(WHAT TO DO): Across all lines of the entries, tally those with the word "interface" in them. The reply is the tally, by itself.

Items from a dataset
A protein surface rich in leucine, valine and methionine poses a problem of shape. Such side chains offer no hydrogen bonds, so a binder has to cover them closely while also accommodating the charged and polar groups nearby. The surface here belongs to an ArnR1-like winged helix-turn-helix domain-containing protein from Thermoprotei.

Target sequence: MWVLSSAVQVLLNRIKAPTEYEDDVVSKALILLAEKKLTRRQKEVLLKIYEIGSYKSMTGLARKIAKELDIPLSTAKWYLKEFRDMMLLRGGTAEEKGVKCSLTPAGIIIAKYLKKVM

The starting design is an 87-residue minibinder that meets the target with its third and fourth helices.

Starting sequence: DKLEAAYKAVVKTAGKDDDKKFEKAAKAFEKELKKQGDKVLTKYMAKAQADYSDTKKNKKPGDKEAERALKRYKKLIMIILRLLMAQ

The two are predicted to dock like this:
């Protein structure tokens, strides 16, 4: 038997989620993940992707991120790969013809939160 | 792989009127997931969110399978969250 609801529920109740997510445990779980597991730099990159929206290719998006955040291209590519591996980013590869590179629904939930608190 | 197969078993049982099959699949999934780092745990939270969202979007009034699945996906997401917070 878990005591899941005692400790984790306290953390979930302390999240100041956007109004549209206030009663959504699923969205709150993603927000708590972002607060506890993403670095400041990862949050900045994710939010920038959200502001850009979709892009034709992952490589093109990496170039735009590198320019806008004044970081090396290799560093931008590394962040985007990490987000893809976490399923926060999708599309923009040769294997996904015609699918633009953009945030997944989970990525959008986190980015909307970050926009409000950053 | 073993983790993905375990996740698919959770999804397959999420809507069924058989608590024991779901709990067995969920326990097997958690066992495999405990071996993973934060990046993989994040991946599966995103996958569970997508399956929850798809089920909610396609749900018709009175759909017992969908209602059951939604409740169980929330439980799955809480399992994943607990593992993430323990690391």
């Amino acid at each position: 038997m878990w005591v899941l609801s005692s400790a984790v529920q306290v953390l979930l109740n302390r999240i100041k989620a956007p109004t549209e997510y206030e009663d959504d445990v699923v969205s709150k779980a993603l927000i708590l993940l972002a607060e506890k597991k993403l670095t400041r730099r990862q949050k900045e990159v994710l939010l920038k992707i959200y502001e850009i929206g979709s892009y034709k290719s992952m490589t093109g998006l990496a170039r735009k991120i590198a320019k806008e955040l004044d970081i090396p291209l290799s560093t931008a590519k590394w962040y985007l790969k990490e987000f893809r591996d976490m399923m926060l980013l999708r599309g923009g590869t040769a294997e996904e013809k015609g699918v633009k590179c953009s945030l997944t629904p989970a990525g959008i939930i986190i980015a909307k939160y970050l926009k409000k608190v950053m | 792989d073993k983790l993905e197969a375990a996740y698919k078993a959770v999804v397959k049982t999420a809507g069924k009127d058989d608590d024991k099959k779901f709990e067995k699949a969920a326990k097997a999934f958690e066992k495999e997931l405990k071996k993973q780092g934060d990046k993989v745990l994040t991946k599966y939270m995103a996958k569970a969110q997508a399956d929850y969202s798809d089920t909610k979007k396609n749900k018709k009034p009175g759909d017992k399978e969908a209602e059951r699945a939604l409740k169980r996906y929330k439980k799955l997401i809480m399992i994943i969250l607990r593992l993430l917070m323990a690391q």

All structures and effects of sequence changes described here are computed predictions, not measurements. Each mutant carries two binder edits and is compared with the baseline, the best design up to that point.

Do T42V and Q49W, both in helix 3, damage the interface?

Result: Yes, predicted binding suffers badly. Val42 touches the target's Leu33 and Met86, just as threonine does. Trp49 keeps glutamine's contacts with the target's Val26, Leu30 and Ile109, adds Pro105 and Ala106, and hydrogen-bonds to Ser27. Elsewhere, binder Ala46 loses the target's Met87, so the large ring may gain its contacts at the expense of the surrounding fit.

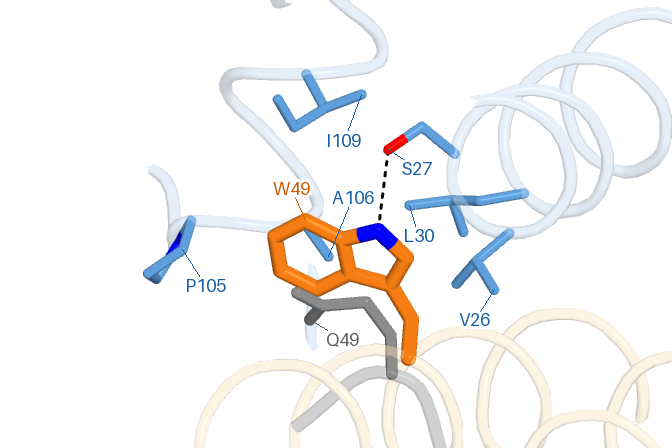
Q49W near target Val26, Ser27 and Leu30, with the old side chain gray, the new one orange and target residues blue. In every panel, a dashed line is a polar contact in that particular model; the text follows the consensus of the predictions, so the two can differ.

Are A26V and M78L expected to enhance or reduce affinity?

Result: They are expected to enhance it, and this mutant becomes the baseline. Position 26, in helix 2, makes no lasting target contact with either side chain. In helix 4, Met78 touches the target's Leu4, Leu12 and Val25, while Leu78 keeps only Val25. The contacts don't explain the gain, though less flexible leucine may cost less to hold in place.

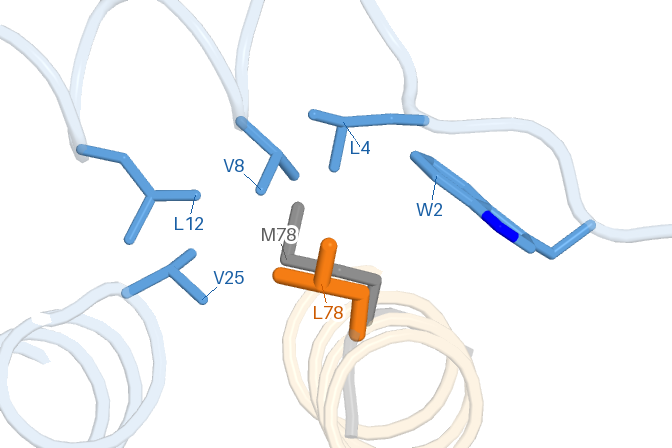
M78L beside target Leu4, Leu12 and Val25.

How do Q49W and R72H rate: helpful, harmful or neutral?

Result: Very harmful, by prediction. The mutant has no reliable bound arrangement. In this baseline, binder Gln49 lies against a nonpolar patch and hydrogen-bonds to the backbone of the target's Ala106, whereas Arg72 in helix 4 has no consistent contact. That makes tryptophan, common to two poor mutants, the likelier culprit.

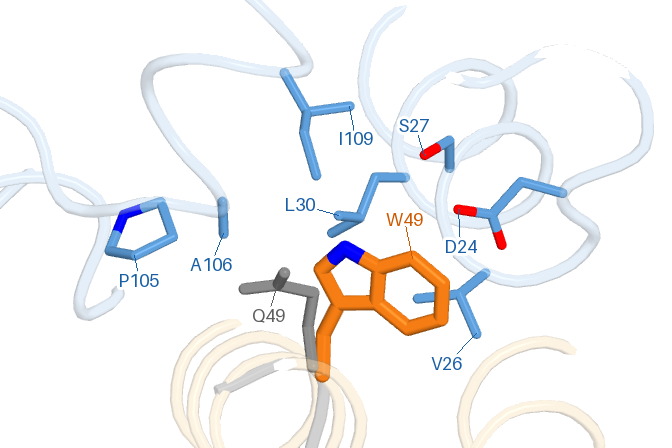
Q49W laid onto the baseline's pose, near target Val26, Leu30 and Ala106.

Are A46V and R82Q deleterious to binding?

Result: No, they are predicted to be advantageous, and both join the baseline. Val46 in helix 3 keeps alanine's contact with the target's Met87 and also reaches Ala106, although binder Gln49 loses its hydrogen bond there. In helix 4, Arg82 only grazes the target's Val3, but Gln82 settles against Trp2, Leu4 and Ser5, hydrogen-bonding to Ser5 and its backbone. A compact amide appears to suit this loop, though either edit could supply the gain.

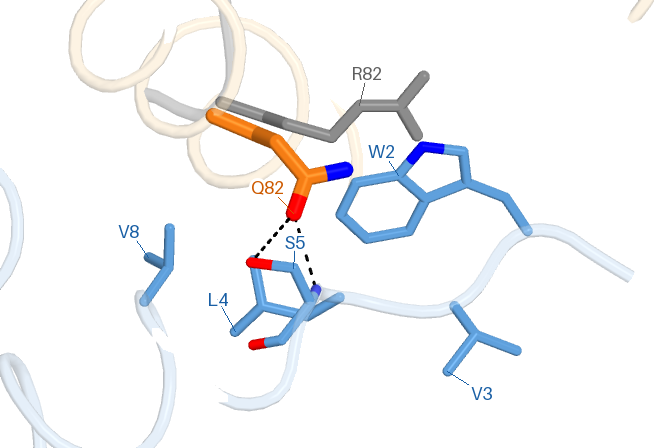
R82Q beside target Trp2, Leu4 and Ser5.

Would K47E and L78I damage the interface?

(RESULT OF THIS EXERCISE): 2